◆ TASK OBJECTIVE ◆
Make a verbatim transcription of the records, without the pictures.
**** PROVIDED INFORMATION
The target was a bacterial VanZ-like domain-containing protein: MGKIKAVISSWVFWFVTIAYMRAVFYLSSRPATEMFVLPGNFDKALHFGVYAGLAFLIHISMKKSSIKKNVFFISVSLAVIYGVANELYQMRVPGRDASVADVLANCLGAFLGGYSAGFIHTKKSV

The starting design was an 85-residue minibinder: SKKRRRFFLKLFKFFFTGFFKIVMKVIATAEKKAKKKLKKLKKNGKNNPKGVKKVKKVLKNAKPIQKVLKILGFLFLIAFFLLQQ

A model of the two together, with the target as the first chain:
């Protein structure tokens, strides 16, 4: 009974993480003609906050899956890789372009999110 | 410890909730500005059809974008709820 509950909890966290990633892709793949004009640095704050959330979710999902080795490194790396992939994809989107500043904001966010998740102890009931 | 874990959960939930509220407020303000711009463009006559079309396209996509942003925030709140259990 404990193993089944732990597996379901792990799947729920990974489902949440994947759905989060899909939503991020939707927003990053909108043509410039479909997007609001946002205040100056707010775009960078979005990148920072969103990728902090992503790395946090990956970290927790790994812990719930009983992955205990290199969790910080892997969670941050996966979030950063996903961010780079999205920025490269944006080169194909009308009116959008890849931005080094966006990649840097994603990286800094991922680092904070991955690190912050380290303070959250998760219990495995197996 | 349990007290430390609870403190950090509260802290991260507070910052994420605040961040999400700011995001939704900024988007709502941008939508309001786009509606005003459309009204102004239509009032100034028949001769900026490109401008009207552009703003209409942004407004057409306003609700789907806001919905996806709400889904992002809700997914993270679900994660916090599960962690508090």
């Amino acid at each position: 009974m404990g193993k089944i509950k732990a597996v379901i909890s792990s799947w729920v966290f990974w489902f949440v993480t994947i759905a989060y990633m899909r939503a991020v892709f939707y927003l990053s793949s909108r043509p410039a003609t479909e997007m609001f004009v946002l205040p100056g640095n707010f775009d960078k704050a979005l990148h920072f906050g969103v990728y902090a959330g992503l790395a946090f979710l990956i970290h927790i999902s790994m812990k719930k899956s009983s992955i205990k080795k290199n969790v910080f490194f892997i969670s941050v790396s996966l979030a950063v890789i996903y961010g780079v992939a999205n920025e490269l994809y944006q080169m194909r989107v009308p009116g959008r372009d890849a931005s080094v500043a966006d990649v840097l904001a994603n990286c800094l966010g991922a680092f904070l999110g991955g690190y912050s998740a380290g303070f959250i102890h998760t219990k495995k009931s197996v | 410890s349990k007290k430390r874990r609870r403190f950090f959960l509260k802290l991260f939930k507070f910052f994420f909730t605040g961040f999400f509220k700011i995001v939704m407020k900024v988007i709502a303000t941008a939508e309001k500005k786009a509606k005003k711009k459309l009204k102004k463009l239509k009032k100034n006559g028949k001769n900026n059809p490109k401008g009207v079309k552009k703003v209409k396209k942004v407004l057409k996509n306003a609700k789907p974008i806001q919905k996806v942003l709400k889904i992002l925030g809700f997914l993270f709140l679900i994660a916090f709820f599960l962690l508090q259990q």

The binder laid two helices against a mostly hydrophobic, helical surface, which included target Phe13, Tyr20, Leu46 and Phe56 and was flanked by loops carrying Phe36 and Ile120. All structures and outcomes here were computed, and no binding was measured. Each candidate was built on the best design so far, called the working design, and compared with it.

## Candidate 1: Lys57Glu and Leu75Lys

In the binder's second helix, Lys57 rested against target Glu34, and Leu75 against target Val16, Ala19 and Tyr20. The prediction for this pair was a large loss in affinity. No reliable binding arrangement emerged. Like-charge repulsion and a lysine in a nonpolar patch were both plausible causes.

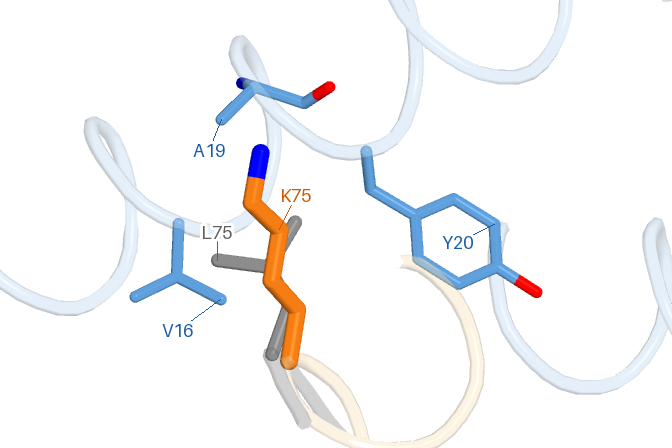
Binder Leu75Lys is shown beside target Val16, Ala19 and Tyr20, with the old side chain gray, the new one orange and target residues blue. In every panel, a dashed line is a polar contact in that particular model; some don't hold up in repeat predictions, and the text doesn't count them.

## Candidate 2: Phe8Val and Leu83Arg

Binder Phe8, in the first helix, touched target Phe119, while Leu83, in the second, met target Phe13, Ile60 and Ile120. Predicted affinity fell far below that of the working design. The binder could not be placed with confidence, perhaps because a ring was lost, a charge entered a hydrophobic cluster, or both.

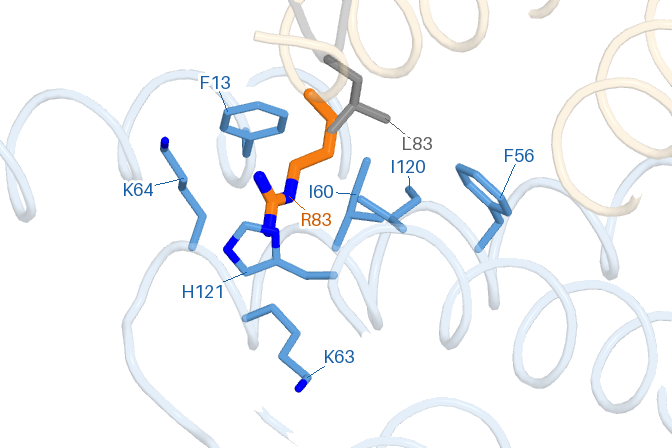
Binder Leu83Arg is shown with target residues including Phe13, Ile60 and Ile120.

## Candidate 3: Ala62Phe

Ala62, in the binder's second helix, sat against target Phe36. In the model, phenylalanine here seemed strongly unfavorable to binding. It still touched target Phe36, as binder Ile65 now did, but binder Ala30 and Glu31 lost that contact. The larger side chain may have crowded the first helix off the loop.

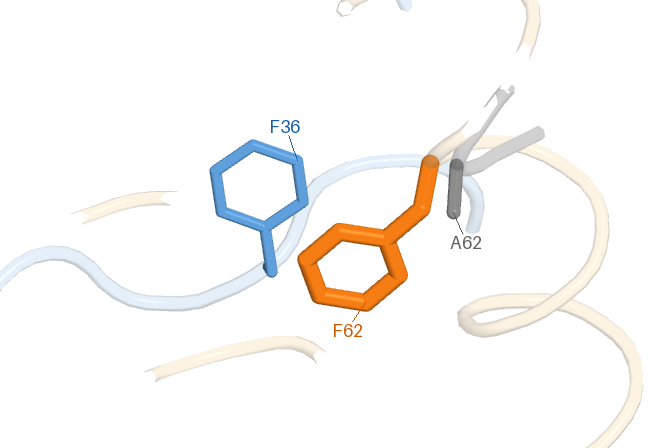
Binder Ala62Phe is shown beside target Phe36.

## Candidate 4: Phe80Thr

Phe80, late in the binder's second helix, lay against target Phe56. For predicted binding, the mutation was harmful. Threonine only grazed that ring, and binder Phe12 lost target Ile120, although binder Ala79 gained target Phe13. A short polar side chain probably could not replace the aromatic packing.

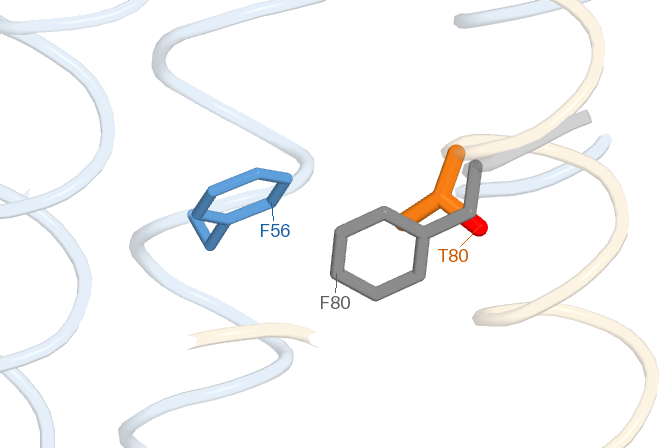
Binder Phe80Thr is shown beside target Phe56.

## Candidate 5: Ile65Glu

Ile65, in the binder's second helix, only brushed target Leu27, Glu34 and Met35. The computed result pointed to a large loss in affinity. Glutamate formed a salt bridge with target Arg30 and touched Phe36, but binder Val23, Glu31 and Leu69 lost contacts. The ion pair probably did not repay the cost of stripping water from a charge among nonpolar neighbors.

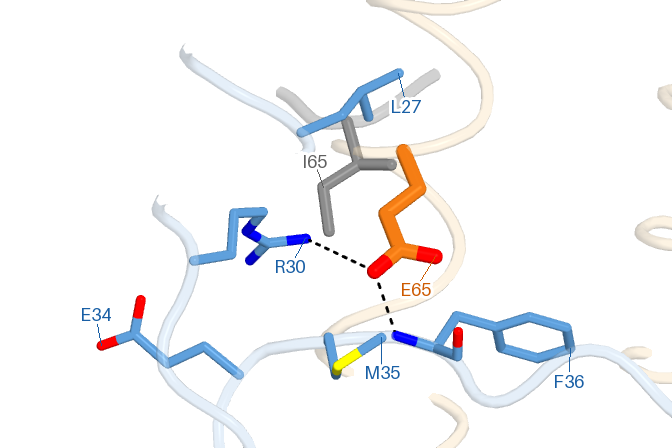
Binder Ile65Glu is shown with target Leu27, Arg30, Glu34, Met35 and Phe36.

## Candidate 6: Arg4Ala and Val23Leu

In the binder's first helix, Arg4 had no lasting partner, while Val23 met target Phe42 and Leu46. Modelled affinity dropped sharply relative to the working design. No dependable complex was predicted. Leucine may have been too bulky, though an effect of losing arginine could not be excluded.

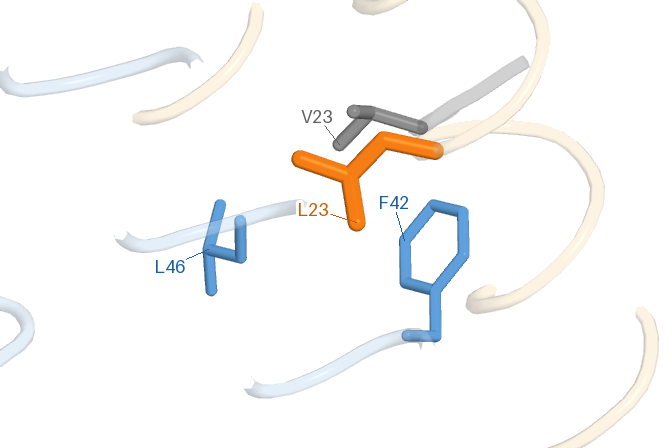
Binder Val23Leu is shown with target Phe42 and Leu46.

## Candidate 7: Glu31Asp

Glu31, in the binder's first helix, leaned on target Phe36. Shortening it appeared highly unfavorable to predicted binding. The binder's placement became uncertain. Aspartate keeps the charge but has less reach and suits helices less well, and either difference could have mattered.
********
◆ REPLY ◆
The target was a bacterial VanZ-like domain-containing protein: MGKIKAVISSWVFWFVTIAYMRAVFYLSSRPATEMFVLPGNFDKALHFGVYAGLAFLIHISMKKSSIKKNVFFISVSLAVIYGVANELYQMRVPGRDASVADVLANCLGAFLGGYSAGFIHTKKSV

The starting design was an 85-residue minibinder: SKKRRRFFLKLFKFFFTGFFKIVMKVIATAEKKAKKKLKKLKKNGKNNPKGVKKVKKVLKNAKPIQKVLKILGFLFLIAFFLLQQ

A model of the two together, with the target as the first chain:
């Protein structure tokens, strides 16, 4: 009974993480003609906050899956890789372009999110 | 410890909730500005059809974008709820 509950909890966290990633892709793949004009640095704050959330979710999902080795490194790396992939994809989107500043904001966010998740102890009931 | 874990959960939930509220407020303000711009463009006559079309396209996509942003925030709140259990 404990193993089944732990597996379901792990799947729920990974489902949440994947759905989060899909939503991020939707927003990053909108043509410039479909997007609001946002205040100056707010775009960078979005990148920072969103990728902090992503790395946090990956970290927790790994812990719930009983992955205990290199969790910080892997969670941050996966979030950063996903961010780079999205920025490269944006080169194909009308009116959008890849931005080094966006990649840097994603990286800094991922680092904070991955690190912050380290303070959250998760219990495995197996 | 349990007290430390609870403190950090509260802290991260507070910052994420605040961040999400700011995001939704900024988007709502941008939508309001786009509606005003459309009204102004239509009032100034028949001769900026490109401008009207552009703003209409942004407004057409306003609700789907806001919905996806709400889904992002809700997914993270679900994660916090599960962690508090």
């Amino acid at each position: 009974m404990g193993k089944i509950k732990a597996v379901i909890s792990s799947w729920v966290f990974w489902f949440v993480t994947i759905a989060y990633m899909r939503a991020v892709f939707y927003l990053s793949s909108r043509p410039a003609t479909e997007m609001f004009v946002l205040p100056g640095n707010f775009d960078k704050a979005l990148h920072f906050g969103v990728y902090a959330g992503l790395a946090f979710l990956i970290h927790i999902s790994m812990k719930k899956s009983s992955i205990k080795k290199n969790v910080f490194f892997i969670s941050v790396s996966l979030a950063v890789i996903y961010g780079v992939a999205n920025e490269l994809y944006q080169m194909r989107v009308p009116g959008r372009d890849a931005s080094v500043a966006d990649v840097l904001a994603n990286c800094l966010g991922a680092f904070l999110g991955g690190y912050s998740a380290g303070f959250i102890h998760t219990k495995k009931s197996v | 410890s349990k007290k430390r874990r609870r403190f950090f959960l509260k802290l991260f939930k507070f910052f994420f909730t605040g961040f999400f509220k700011i995001v939704m407020k900024v988007i709502a303000t941008a939508e309001k500005k786009a509606k005003k711009k459309l009204k102004k463009l239509k009032k100034n006559g028949k001769n900026n059809p490109k401008g009207v079309k552009k703003v209409k396209k942004v407004l057409k996509n306003a609700k789907p974008i806001q919905k996806v942003l709400k889904i992002l925030g809700f997914l993270f709140l679900i994660a916090f709820f599960l962690l508090q259990q």

The binder laid two helices against a mostly hydrophobic, helical surface, which included target Phe13, Tyr20, Leu46 and Phe56 and was flanked by loops carrying Phe36 and Ile120. All structures and outcomes here were computed, and no binding was measured. Each candidate was built on the best design so far, called the working design, and compared with it.

## Candidate 1: Lys57Glu and Leu75Lys

In the binder's second helix, Lys57 rested against target Glu34, and Leu75 against target Val16, Ala19 and Tyr20. The prediction for this pair was a large loss in affinity. No reliable binding arrangement emerged. Like-charge repulsion and a lysine in a nonpolar patch were both plausible causes.

Binder Leu75Lys is shown beside target Val16, Ala19 and Tyr20, with the old side chain gray, the new one orange and target residues blue. In every panel, a dashed line is a polar contact in that particular model; some don't hold up in repeat predictions, and the text doesn't count them.

## Candidate 2: Phe8Val and Leu83Arg

Binder Phe8, in the first helix, touched target Phe119, while Leu83, in the second, met target Phe13, Ile60 and Ile120. Predicted affinity fell far below that of the working design. The binder could not be placed with confidence, perhaps because a ring was lost, a charge entered a hydrophobic cluster, or both.

Binder Leu83Arg is shown with target residues including Phe13, Ile60 and Ile120.

## Candidate 3: Ala62Phe

Ala62, in the binder's second helix, sat against target Phe36. In the model, phenylalanine here seemed strongly unfavorable to binding. It still touched target Phe36, as binder Ile65 now did, but binder Ala30 and Glu31 lost that contact. The larger side chain may have crowded the first helix off the loop.

Binder Ala62Phe is shown beside target Phe36.

## Candidate 4: Phe80Thr

Phe80, late in the binder's second helix, lay against target Phe56. For predicted binding, the mutation was harmful. Threonine only grazed that ring, and binder Phe12 lost target Ile120, although binder Ala79 gained target Phe13. A short polar side chain probably could not replace the aromatic packing.

Binder Phe80Thr is shown beside target Phe56.

## Candidate 5: Ile65Glu

Ile65, in the binder's second helix, only brushed target Leu27, Glu34 and Met35. The computed result pointed to a large loss in affinity. Glutamate formed a salt bridge with target Arg30 and touched Phe36, but binder Val23, Glu31 and Leu69 lost contacts. The ion pair probably did not repay the cost of stripping water from a charge among nonpolar neighbors.

Binder Ile65Glu is shown with target Leu27, Arg30, Glu34, Met35 and Phe36.

## Candidate 6: Arg4Ala and Val23Leu

In the binder's first helix, Arg4 had no lasting partner, while Val23 met target Phe42 and Leu46. Modelled affinity dropped sharply relative to the working design. No dependable complex was predicted. Leucine may have been too bulky, though an effect of losing arginine could not be excluded.

Binder Val23Leu is shown with target Phe42 and Leu46.

## Candidate 7: Glu31Asp

Glu31, in the binder's first helix, leaned on target Phe36. Shortening it appeared highly unfavorable to predicted binding. The binder's placement became uncertain. Aspartate keeps the charge but has less reach and suits helices less well, and either difference could have mattered.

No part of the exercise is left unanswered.